▸ Data entries:
───
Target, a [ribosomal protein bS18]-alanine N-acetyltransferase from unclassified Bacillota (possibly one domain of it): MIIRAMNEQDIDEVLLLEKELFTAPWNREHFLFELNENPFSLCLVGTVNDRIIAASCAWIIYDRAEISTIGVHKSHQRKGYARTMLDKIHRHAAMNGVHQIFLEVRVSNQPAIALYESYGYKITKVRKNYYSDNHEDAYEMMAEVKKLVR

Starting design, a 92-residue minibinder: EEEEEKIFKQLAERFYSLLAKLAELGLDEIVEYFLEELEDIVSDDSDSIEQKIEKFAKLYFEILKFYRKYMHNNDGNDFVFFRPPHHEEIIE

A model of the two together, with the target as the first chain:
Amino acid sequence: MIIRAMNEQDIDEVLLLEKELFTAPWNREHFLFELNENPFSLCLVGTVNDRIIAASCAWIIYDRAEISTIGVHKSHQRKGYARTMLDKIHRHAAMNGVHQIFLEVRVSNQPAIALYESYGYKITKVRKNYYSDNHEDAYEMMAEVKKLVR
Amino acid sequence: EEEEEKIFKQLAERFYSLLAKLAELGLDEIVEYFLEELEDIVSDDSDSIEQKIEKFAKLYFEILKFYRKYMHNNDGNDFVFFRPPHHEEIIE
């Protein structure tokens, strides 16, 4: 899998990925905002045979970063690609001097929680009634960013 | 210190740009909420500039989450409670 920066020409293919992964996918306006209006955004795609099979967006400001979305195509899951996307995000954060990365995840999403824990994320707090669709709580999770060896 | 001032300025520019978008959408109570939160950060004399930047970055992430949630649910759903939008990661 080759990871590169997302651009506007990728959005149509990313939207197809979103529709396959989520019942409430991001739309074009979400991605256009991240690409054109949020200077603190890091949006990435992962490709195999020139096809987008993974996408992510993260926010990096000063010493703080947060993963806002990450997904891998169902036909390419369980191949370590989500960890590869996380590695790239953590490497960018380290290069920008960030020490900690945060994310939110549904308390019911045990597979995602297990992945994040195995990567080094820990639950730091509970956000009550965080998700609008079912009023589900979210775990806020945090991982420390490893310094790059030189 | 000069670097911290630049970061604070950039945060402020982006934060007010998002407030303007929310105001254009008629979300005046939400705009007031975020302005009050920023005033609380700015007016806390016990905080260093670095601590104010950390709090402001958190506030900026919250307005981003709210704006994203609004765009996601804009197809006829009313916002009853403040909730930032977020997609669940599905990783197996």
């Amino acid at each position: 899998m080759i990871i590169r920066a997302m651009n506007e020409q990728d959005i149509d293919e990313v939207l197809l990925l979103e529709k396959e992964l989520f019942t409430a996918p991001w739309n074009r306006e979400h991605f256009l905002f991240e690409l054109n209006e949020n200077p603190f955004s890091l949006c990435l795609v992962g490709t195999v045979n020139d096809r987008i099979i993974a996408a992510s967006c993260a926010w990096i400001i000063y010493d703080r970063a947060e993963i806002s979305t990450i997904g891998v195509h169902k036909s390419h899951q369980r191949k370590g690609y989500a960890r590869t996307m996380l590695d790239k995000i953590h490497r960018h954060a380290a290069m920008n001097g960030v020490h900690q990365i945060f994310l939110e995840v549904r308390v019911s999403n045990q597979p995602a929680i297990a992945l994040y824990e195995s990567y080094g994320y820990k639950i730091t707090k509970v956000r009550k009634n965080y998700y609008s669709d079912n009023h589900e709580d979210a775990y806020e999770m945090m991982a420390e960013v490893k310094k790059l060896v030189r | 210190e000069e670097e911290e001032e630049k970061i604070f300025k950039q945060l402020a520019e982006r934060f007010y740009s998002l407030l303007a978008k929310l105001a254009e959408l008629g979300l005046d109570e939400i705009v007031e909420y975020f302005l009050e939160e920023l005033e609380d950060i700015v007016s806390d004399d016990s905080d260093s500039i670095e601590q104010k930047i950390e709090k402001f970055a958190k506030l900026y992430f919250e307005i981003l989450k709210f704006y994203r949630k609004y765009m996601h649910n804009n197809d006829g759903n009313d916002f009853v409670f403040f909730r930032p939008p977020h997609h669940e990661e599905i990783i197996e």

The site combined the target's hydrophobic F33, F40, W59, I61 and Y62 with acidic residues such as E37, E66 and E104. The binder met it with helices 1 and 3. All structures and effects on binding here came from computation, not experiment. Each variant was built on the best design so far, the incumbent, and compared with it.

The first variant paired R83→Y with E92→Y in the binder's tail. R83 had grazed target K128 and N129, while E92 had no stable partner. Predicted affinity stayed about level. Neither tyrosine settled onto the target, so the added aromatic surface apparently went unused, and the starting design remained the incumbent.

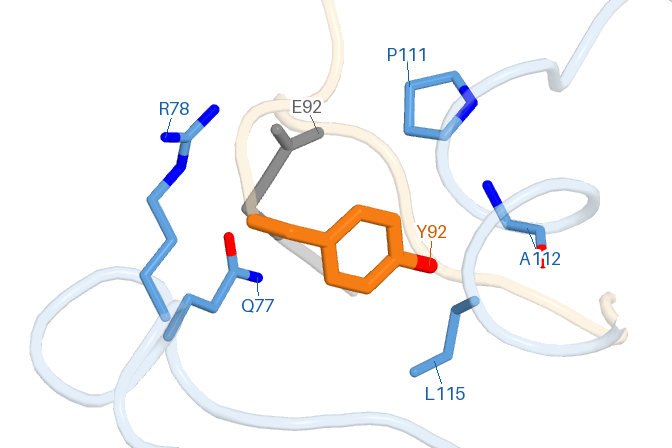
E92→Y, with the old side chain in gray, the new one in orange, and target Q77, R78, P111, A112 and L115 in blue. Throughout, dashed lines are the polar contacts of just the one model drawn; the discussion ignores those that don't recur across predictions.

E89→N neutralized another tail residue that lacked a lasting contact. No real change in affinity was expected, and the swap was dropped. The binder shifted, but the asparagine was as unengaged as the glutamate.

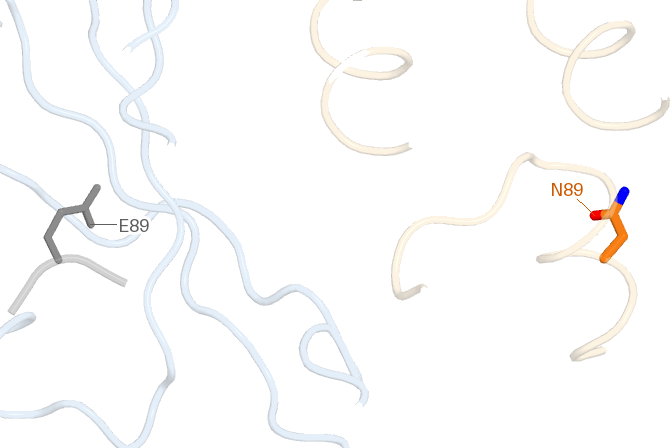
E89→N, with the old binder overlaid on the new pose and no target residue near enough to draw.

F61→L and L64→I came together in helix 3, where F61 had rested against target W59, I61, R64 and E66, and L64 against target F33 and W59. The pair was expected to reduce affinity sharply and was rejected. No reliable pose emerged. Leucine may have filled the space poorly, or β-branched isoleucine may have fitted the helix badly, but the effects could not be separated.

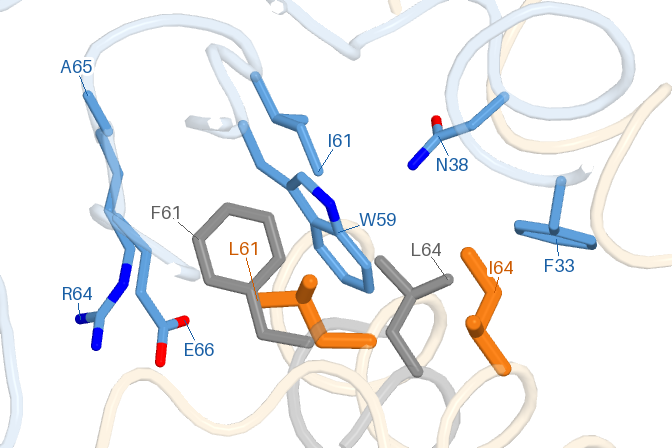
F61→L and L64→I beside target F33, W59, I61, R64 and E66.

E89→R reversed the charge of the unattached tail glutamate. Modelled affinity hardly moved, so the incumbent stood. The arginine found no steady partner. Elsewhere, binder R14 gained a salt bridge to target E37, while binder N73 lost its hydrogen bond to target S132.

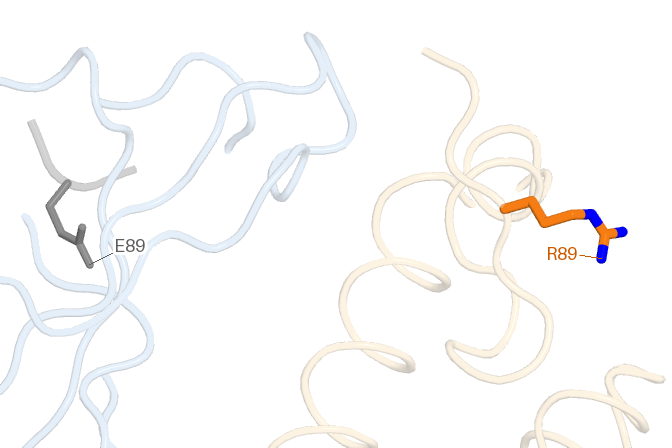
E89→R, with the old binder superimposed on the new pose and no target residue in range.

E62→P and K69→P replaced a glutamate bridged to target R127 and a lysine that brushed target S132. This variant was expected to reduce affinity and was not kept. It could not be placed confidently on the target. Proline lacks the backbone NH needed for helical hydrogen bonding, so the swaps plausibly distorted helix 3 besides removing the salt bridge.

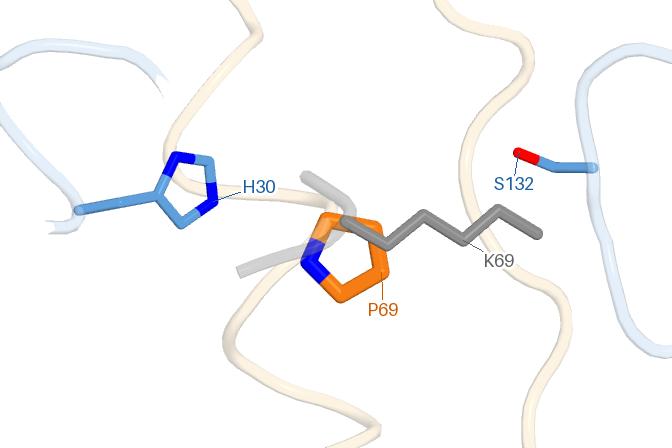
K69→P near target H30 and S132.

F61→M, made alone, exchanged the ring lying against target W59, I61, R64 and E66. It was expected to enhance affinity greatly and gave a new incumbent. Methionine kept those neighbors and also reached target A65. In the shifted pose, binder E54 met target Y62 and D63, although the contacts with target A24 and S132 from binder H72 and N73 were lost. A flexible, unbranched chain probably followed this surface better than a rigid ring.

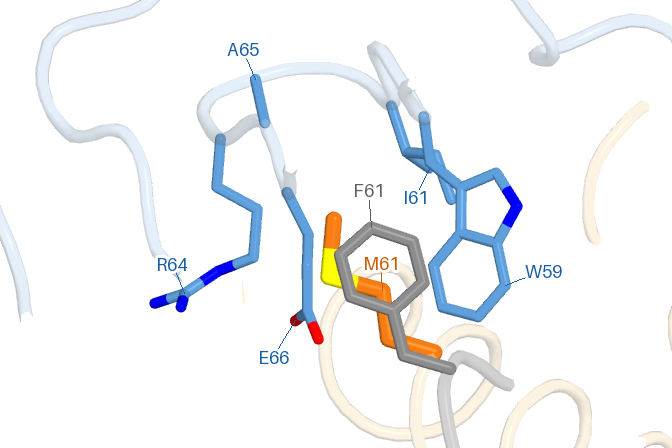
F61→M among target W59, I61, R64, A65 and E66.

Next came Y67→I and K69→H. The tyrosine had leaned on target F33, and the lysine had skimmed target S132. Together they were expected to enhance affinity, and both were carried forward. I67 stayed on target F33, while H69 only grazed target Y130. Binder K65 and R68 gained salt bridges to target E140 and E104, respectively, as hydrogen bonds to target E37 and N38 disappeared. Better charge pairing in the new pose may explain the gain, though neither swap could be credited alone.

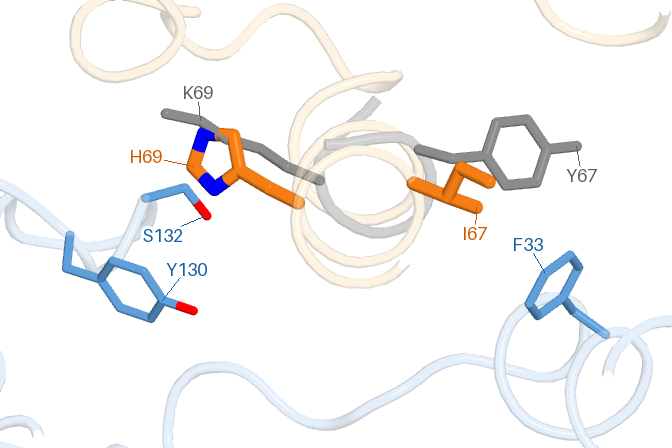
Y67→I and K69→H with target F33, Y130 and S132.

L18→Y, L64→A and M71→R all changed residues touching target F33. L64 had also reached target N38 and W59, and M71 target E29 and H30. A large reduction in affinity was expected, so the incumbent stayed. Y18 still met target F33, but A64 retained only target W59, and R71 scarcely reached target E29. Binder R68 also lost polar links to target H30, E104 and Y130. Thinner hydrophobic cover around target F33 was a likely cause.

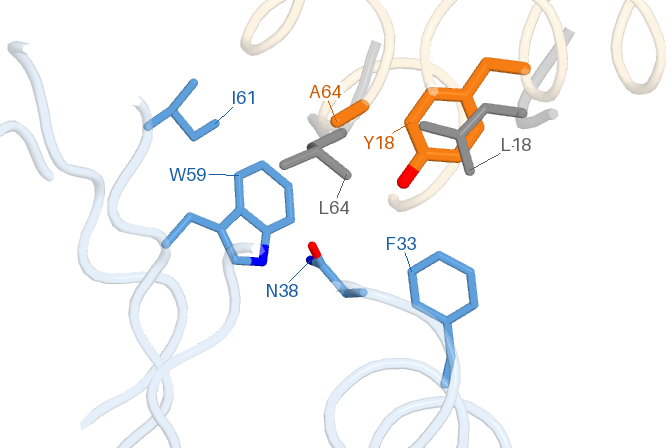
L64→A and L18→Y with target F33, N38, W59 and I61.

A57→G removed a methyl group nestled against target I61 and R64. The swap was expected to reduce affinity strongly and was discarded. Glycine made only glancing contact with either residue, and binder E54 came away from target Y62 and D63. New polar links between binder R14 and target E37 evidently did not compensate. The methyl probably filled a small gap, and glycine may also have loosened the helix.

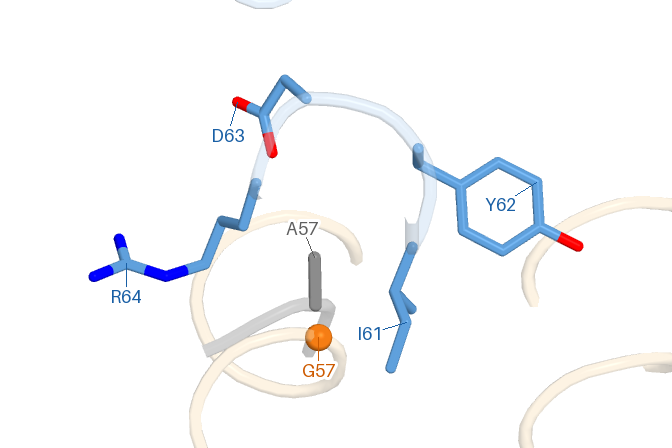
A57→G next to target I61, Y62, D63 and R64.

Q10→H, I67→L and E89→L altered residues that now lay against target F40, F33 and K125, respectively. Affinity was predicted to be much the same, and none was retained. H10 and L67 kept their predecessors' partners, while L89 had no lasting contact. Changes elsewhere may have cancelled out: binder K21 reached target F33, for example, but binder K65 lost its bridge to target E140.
───
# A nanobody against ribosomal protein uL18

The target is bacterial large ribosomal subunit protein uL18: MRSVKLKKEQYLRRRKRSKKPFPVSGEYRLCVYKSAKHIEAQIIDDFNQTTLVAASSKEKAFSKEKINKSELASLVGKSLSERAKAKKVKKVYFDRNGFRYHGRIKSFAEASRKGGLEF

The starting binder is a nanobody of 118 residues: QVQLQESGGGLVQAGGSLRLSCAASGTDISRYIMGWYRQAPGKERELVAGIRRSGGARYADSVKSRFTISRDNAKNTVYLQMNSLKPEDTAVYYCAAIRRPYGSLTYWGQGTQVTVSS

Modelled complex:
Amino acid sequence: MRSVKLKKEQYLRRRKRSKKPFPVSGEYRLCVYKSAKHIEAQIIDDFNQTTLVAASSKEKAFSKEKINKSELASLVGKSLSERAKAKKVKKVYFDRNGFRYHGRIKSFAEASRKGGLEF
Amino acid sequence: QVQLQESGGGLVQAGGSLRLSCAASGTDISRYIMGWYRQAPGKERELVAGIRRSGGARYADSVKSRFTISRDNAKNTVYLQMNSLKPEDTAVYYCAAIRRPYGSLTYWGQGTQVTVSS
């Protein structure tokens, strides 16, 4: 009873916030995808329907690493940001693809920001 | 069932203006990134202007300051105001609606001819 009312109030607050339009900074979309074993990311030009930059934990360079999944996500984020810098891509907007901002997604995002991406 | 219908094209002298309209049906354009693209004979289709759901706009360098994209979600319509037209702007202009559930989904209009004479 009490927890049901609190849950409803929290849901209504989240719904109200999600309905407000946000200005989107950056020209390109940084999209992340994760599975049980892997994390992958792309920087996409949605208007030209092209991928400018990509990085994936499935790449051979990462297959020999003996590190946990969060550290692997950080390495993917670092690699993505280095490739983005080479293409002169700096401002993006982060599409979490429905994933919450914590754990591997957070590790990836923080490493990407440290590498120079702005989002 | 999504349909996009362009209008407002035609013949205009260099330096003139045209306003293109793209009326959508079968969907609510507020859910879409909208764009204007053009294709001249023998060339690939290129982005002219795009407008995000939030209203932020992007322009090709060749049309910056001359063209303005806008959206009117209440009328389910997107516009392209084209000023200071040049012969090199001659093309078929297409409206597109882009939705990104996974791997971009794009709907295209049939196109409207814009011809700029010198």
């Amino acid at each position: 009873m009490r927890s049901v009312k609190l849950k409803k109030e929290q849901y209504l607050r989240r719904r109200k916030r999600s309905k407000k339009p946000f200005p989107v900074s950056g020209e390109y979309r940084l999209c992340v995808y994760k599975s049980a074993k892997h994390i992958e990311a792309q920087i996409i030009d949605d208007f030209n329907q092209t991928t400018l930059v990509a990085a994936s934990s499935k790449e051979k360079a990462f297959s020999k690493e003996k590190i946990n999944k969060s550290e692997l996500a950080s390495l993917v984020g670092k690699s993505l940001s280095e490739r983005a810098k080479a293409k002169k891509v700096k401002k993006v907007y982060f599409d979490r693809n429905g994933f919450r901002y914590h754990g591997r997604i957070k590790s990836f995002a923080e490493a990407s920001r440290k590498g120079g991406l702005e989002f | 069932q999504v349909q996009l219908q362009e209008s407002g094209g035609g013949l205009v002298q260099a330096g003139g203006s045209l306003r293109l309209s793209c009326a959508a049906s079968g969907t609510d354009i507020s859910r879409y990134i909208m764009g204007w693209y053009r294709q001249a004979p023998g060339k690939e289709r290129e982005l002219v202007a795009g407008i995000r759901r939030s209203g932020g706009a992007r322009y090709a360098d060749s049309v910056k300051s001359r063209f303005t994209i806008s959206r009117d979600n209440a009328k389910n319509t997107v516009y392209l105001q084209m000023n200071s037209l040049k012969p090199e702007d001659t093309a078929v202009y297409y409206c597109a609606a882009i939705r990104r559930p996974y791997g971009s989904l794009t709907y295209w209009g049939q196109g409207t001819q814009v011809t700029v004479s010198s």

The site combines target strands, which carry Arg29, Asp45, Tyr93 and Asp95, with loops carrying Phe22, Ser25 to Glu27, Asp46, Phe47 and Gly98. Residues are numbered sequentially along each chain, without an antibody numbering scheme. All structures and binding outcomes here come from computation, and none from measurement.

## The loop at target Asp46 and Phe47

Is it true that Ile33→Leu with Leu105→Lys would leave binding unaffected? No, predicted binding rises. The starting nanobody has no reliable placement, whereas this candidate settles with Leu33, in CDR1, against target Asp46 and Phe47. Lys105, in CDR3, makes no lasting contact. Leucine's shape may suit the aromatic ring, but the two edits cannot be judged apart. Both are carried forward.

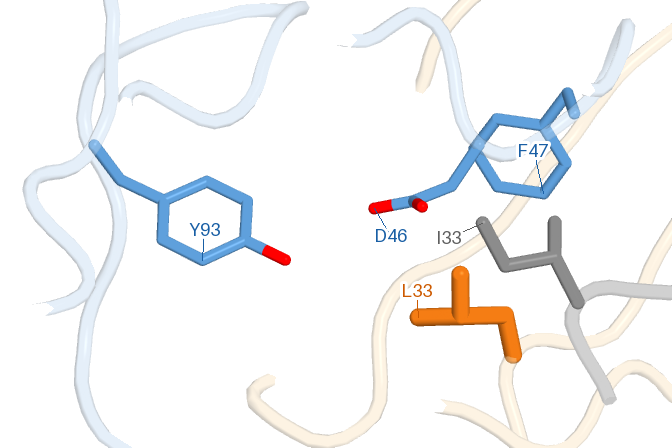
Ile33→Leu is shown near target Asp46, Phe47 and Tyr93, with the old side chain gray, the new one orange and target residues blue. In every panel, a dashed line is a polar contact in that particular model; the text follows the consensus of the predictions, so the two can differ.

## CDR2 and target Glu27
───
▸ Exercise instructions:
The answer is the lines above between the line holding "A57→G next to target I61, Y62, D63 and R64." and the line holding "Q10→H, I67→L and", inclusive, each written out exactly, and no others.

▸ Response box:
A57→G next to target I61, Y62, D63 and R64.

Q10→H, I67→L and E89→L altered residues that now lay against target F40, F33 and K125, respectively. Affinity was predicted to be much the same, and none was retained. H10 and L67 kept their predecessors' partners, while L89 had no lasting contact. Changes elsewhere may have cancelled out: binder K21 reached target F33, for example, but binder K65 lost its bridge to target E140.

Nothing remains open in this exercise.